A man may say _I_, and never
refer to himself as an individual; and a man may recite passages of
his life with no feeling of egotism. Nor need a man have a vicious
subjectiveness because he deals in abstract propositions.
But the criterion, which discriminates these two habits in the
poet's mind, is the tendency of his composition; namely, whether it
leads us to nature, or to the person of the writer. The great always
introduce us to facts; small men introduce us always to themselves.
The great man, even whilst he relates a private fact personal to him,
is really leading us away from him to an universal experience. His
own affection is in nature, in _What is_, and, of course, all his
communication leads outward to it, starting from whatsoever point.

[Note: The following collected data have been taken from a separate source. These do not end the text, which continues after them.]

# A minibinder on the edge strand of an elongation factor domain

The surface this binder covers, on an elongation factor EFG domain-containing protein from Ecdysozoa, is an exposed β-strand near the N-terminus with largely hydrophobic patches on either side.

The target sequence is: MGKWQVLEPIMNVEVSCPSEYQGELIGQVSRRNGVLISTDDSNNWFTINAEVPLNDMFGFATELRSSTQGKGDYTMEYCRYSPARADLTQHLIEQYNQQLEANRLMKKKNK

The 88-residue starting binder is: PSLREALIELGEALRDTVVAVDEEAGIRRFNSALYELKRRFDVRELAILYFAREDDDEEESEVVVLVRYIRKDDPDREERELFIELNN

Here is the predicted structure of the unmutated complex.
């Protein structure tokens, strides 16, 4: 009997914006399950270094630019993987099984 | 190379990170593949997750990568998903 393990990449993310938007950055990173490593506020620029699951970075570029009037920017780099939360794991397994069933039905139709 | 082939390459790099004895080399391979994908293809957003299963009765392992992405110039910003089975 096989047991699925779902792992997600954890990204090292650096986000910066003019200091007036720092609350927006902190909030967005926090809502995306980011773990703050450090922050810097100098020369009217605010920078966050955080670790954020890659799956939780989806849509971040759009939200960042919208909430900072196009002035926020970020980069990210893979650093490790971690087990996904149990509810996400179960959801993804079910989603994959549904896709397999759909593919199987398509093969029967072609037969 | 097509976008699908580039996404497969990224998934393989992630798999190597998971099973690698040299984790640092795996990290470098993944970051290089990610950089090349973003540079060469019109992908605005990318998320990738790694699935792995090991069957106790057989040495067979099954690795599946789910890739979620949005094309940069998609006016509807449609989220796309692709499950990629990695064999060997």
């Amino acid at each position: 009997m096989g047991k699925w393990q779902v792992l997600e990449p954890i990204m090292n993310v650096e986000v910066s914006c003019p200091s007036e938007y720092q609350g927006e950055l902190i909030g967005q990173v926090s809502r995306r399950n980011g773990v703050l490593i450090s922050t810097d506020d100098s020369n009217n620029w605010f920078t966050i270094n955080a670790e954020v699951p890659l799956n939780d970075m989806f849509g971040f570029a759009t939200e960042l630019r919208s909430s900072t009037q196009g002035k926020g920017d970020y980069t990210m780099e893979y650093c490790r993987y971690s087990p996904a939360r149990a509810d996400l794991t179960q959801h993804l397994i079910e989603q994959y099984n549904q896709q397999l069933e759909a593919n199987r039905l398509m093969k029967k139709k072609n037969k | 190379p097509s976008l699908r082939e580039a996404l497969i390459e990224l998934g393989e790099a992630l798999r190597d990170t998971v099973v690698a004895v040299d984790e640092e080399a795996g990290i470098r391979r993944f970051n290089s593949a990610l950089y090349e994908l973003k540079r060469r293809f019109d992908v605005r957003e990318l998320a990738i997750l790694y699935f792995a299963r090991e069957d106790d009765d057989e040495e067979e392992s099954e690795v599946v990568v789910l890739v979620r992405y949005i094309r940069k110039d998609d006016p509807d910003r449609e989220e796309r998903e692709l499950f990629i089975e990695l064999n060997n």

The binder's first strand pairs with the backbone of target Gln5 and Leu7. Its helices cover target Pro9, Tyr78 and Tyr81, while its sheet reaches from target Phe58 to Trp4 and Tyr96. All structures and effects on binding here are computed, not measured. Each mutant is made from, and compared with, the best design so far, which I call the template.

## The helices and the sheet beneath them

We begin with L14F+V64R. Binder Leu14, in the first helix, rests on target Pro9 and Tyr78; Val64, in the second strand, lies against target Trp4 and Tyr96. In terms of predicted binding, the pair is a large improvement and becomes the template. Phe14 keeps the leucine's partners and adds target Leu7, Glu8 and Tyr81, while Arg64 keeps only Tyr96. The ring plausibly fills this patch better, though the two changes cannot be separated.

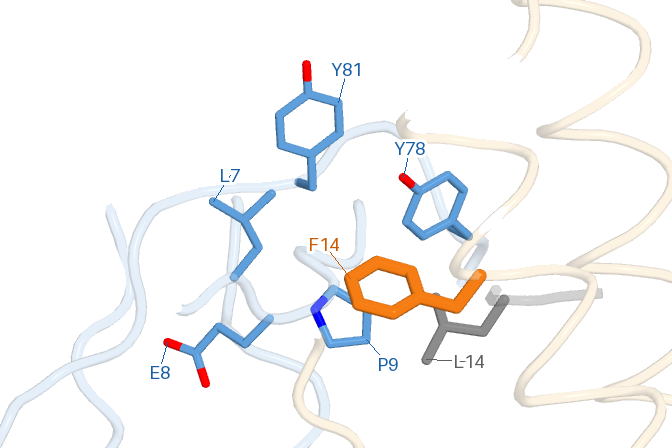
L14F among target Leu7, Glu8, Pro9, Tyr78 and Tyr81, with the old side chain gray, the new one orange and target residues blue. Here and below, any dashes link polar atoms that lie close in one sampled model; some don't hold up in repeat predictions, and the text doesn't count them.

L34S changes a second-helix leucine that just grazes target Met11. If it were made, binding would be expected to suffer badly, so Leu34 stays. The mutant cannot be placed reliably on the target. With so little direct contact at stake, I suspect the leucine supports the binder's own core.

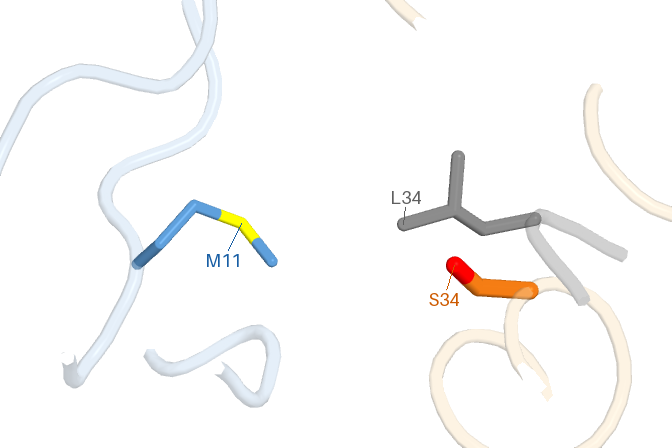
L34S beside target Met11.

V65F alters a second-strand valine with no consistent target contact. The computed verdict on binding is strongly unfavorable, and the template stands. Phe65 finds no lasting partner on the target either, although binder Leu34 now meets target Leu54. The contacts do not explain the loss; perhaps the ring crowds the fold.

The great never with their own consent become a load on the minds
they instruct. The more they draw us to them, the farther from them
or more independent of them we are, because they have brought us to
the knowledge of somewhat deeper than both them and us. The great
never hinder us; for, as the Jews had a custom of laying their beds
north and south, founded on an opinion that the path of God was east
and west, and they would not desecrate by the infirmities of sleep
the Divine circuits, so the activity of the good is coincident with
the axle of the world, with the sun and moon, with the course of the
rivers and of the winds, with the stream of laborers in the street,
and with all the activity and well being of the race.